[Saved entries]

# # #

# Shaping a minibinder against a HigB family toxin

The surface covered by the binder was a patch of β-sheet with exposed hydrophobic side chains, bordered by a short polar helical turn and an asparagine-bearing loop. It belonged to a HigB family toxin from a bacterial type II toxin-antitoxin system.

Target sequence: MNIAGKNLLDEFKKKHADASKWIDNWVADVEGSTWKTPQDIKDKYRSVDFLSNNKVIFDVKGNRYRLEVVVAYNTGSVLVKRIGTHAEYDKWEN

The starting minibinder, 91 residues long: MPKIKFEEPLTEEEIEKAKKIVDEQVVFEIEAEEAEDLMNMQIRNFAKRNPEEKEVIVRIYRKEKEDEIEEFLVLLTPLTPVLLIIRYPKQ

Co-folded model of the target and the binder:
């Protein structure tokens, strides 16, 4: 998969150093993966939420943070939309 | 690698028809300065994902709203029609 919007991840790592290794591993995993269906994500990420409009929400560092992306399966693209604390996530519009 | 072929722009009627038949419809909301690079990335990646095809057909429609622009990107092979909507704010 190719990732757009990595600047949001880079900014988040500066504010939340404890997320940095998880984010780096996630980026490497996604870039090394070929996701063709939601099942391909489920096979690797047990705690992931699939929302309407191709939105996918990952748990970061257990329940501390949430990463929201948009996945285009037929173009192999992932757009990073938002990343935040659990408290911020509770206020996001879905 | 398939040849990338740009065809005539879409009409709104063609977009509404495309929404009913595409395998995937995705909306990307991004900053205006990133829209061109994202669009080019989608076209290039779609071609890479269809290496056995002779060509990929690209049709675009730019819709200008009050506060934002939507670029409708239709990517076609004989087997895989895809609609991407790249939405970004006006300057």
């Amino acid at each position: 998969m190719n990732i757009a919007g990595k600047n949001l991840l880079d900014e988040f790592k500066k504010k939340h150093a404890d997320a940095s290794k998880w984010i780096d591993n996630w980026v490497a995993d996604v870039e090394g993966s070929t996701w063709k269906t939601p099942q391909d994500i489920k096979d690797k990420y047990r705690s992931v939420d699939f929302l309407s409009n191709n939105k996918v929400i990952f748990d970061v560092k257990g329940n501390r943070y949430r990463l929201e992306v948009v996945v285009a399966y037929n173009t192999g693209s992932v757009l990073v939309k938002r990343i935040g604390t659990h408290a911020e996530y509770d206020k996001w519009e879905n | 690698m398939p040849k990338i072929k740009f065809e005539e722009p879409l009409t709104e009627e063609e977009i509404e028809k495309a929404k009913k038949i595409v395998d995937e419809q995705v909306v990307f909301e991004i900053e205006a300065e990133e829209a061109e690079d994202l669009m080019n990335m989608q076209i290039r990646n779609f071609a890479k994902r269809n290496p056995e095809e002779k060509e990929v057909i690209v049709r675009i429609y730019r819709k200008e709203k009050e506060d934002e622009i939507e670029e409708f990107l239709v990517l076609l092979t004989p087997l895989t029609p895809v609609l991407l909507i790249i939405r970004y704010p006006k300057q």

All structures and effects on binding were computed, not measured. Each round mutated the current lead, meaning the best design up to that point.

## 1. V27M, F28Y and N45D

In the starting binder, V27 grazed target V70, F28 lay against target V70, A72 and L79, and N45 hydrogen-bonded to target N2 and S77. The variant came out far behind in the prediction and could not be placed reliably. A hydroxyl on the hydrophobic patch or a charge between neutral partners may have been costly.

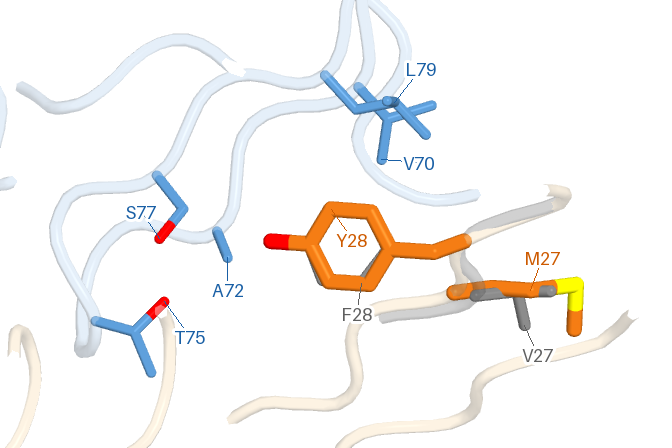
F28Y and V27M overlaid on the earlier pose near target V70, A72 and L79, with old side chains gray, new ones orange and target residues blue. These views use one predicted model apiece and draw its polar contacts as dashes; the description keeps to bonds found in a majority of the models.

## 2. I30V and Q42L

# # #

About this exercise:
Exact copy, no pictures: please print every record above as written.

Solution to this exercise:
# Shaping a minibinder against a HigB family toxin

The surface covered by the binder was a patch of β-sheet with exposed hydrophobic side chains, bordered by a short polar helical turn and an asparagine-bearing loop. It belonged to a HigB family toxin from a bacterial type II toxin-antitoxin system.

Target sequence: MNIAGKNLLDEFKKKHADASKWIDNWVADVEGSTWKTPQDIKDKYRSVDFLSNNKVIFDVKGNRYRLEVVVAYNTGSVLVKRIGTHAEYDKWEN

The starting minibinder, 91 residues long: MPKIKFEEPLTEEEIEKAKKIVDEQVVFEIEAEEAEDLMNMQIRNFAKRNPEEKEVIVRIYRKEKEDEIEEFLVLLTPLTPVLLIIRYPKQ

Co-folded model of the target and the binder:
């Protein structure tokens, strides 16, 4: 998969150093993966939420943070939309 | 690698028809300065994902709203029609 919007991840790592290794591993995993269906994500990420409009929400560092992306399966693209604390996530519009 | 072929722009009627038949419809909301690079990335990646095809057909429609622009990107092979909507704010 190719990732757009990595600047949001880079900014988040500066504010939340404890997320940095998880984010780096996630980026490497996604870039090394070929996701063709939601099942391909489920096979690797047990705690992931699939929302309407191709939105996918990952748990970061257990329940501390949430990463929201948009996945285009037929173009192999992932757009990073938002990343935040659990408290911020509770206020996001879905 | 398939040849990338740009065809005539879409009409709104063609977009509404495309929404009913595409395998995937995705909306990307991004900053205006990133829209061109994202669009080019989608076209290039779609071609890479269809290496056995002779060509990929690209049709675009730019819709200008009050506060934002939507670029409708239709990517076609004989087997895989895809609609991407790249939405970004006006300057």
């Amino acid at each position: 998969m190719n990732i757009a919007g990595k600047n949001l991840l880079d900014e988040f790592k500066k504010k939340h150093a404890d997320a940095s290794k998880w984010i780096d591993n996630w980026v490497a995993d996604v870039e090394g993966s070929t996701w063709k269906t939601p099942q391909d994500i489920k096979d690797k990420y047990r705690s992931v939420d699939f929302l309407s409009n191709n939105k996918v929400i990952f748990d970061v560092k257990g329940n501390r943070y949430r990463l929201e992306v948009v996945v285009a399966y037929n173009t192999g693209s992932v757009l990073v939309k938002r990343i935040g604390t659990h408290a911020e996530y509770d206020k996001w519009e879905n | 690698m398939p040849k990338i072929k740009f065809e005539e722009p879409l009409t709104e009627e063609e977009i509404e028809k495309a929404k009913k038949i595409v395998d995937e419809q995705v909306v990307f909301e991004i900053e205006a300065e990133e829209a061109e690079d994202l669009m080019n990335m989608q076209i290039r990646n779609f071609a890479k994902r269809n290496p056995e095809e002779k060509e990929v057909i690209v049709r675009i429609y730019r819709k200008e709203k009050e506060d934002e622009i939507e670029e409708f990107l239709v990517l076609l092979t004989p087997l895989t029609p895809v609609l991407l909507i790249i939405r970004y704010p006006k300057q």

All structures and effects on binding were computed, not measured. Each round mutated the current lead, meaning the best design up to that point.

## 1. V27M, F28Y and N45D

In the starting binder, V27 grazed target V70, F28 lay against target V70, A72 and L79, and N45 hydrogen-bonded to target N2 and S77. The variant came out far behind in the prediction and could not be placed reliably. A hydroxyl on the hydrophobic patch or a charge between neutral partners may have been costly.

F28Y and V27M overlaid on the earlier pose near target V70, A72 and L79, with old side chains gray, new ones orange and target residues blue. These views use one predicted model apiece and draw its polar contacts as dashes; the description keeps to bonds found in a majority of the models.

## 2. I30V and Q42L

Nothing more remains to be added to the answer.